I think he said "...as George Wallace...", not "with".

Thanks for the correction; I've listened to it again, and you're right, so I'll alter the quotation in the post. I was going on the transcript, and assuming it was a figure of speech. (I'm aware Wallace is deceased.)

Perhaps-partisan response to Rezko namedrops.

You seem to favour Clinton over Obama and McCain on grounds of foreign policy. Correct me if I'm wrong.

I don't understand why this is so. The differences -- of stated policy -- between Clinton and Obama are small. Off the top of my head I can think of the 'meeting dictators without preconditions' issue. Neither has substantive, provable achievements in the field to their name, so the question of experience hangs on whether you take Clinton's work as First Lady to have provided her with more than a knowledge of eighty nations' dining customs. They both promise to withdraw from Iraq.

McCain, however, is a hawk, like you. He's uncompromising on Iran, like you. He supports the Surge and believes it has succeeded, like you. If you've explained why you don't support him, please show me where.

I commented on Hitchen's lack of understanding of some african-american issues when he held Obama's "Yes we can" slogan up to ridicule. Can I just note here that as Obama's church is an african american church Hitchens is either being unbelievably rude or just plain ignorant in calling it a "rock and roll" church. I'll go for the latter - I just think he's ignorant. He obviously means that they are a church that uses "Black" Gospel music in their services and he must think that this makes them "rock and roll".

Regarding 'ugly undertones', John Dickerson had a good column on how the best offence is taking offence.
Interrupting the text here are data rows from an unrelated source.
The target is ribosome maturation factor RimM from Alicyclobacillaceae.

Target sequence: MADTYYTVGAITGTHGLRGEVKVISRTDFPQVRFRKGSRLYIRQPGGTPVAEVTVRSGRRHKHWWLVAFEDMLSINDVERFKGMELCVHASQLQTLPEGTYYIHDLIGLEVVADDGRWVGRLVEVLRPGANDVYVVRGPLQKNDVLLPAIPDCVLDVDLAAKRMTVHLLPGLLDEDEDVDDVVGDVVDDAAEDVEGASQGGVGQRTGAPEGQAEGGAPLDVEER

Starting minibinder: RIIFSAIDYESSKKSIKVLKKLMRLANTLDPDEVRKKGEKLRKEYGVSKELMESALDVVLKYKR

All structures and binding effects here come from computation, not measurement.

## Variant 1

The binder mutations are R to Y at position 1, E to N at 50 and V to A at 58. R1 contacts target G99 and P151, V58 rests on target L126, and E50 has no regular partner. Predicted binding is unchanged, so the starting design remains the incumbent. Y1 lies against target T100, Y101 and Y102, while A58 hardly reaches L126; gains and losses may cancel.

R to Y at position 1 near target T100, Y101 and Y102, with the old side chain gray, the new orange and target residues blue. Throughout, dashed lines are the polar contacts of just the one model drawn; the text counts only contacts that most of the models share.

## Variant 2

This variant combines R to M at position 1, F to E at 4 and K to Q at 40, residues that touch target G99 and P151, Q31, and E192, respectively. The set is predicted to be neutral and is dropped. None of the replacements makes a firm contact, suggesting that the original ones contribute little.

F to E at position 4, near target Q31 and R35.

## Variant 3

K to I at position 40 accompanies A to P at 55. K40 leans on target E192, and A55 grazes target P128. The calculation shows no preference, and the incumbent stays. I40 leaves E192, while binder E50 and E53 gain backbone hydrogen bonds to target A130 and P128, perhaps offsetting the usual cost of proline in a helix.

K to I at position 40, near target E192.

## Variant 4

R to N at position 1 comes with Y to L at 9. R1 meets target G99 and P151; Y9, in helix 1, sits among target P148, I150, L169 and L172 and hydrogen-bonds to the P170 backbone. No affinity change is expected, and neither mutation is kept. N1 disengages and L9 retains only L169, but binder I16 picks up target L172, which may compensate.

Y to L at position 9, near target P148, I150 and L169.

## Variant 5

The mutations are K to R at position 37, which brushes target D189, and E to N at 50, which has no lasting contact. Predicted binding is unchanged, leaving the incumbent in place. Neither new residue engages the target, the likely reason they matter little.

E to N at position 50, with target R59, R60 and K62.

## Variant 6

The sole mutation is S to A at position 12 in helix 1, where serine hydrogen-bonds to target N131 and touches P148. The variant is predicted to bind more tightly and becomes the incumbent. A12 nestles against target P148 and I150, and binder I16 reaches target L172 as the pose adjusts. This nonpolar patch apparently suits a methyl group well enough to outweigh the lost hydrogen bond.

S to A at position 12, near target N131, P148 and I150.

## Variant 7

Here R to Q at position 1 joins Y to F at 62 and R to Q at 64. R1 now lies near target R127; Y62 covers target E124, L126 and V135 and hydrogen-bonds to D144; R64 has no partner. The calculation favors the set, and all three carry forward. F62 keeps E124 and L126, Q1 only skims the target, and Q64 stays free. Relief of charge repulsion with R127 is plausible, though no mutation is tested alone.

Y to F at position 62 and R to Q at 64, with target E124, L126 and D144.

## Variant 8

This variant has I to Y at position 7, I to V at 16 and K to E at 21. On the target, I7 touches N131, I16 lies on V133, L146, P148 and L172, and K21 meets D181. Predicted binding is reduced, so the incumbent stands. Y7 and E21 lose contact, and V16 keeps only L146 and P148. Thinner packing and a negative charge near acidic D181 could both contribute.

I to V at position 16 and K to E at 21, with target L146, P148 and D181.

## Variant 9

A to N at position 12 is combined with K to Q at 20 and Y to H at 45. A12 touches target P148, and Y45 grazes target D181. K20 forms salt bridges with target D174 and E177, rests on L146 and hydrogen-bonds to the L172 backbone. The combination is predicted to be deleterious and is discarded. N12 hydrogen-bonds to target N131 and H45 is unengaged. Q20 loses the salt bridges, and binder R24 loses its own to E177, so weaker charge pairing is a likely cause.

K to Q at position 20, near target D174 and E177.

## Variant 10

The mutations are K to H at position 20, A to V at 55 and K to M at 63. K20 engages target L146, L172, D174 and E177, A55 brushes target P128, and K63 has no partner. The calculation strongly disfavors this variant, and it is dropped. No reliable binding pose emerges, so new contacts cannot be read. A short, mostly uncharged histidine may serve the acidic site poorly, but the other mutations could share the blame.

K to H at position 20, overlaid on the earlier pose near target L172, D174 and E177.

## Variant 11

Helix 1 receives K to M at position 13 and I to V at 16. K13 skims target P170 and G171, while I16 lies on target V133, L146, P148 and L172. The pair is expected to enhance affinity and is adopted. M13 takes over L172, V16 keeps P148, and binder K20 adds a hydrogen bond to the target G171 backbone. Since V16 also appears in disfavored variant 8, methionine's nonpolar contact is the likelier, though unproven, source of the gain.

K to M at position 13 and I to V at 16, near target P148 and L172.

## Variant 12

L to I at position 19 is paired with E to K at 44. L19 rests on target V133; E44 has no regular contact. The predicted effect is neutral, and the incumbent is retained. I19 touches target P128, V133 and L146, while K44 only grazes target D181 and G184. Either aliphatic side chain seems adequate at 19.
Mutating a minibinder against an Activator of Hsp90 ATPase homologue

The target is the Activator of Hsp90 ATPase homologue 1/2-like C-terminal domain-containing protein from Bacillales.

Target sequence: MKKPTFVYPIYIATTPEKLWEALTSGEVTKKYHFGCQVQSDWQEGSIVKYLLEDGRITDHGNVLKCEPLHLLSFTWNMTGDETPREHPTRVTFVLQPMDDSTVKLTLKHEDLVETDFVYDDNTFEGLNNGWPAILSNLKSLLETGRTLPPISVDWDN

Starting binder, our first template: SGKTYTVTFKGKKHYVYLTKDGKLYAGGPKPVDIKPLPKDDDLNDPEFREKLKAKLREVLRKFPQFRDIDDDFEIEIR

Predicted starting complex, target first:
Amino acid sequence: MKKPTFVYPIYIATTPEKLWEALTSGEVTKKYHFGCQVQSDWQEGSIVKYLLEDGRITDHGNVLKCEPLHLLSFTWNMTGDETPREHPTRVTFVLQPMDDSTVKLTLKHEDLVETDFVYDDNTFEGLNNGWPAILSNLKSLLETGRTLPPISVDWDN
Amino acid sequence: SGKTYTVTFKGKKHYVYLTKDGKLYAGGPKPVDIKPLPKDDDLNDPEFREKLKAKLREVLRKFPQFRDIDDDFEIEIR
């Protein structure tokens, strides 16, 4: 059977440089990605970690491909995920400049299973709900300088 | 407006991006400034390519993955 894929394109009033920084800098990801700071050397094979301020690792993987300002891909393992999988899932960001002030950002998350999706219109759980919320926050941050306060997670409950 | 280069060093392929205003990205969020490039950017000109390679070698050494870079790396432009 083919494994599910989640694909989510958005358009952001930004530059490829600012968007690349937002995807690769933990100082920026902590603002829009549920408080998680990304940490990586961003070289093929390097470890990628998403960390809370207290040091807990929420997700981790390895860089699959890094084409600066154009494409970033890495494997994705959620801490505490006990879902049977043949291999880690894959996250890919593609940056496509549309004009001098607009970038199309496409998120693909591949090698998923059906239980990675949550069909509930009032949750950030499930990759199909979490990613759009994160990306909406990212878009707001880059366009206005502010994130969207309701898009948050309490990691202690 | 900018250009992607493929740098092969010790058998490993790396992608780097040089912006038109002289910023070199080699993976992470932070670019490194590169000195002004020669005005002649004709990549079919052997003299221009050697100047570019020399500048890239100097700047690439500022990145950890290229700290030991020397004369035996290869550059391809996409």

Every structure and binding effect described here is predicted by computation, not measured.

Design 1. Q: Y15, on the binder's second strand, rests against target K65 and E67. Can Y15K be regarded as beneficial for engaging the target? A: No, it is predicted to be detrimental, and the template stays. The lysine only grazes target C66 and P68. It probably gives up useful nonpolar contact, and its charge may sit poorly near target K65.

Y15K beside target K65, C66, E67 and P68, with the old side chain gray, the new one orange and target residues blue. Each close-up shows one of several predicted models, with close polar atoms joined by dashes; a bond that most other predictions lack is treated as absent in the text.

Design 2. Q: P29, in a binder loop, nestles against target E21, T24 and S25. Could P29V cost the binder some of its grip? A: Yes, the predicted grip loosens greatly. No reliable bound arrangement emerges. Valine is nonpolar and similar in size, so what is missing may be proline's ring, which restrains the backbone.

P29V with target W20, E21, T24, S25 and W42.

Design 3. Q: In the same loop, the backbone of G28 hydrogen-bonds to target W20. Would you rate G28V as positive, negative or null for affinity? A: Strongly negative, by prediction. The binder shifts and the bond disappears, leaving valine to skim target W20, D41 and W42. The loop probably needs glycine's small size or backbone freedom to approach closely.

If the Clinton campaign really did leak it to Drudge (?!) as an attack then shame (the original email had a slight point, however - we know from the differing stories of Peolsi and Laura Bush wearing hijabs as well as a weird one about McCain's daughter wearing a keffiyeh, for goodness sake, that what women wear is sometimes treated as a political news story). But I would have thought that even if that's the case it's also a good idea to be wary of the way that the Obama campaign plays its own victim cards.

Jameson F - Oliver has previously stated he prefers an election where Clinton faces off against McCain. As far as I know, he hasn't stated a preference between those two.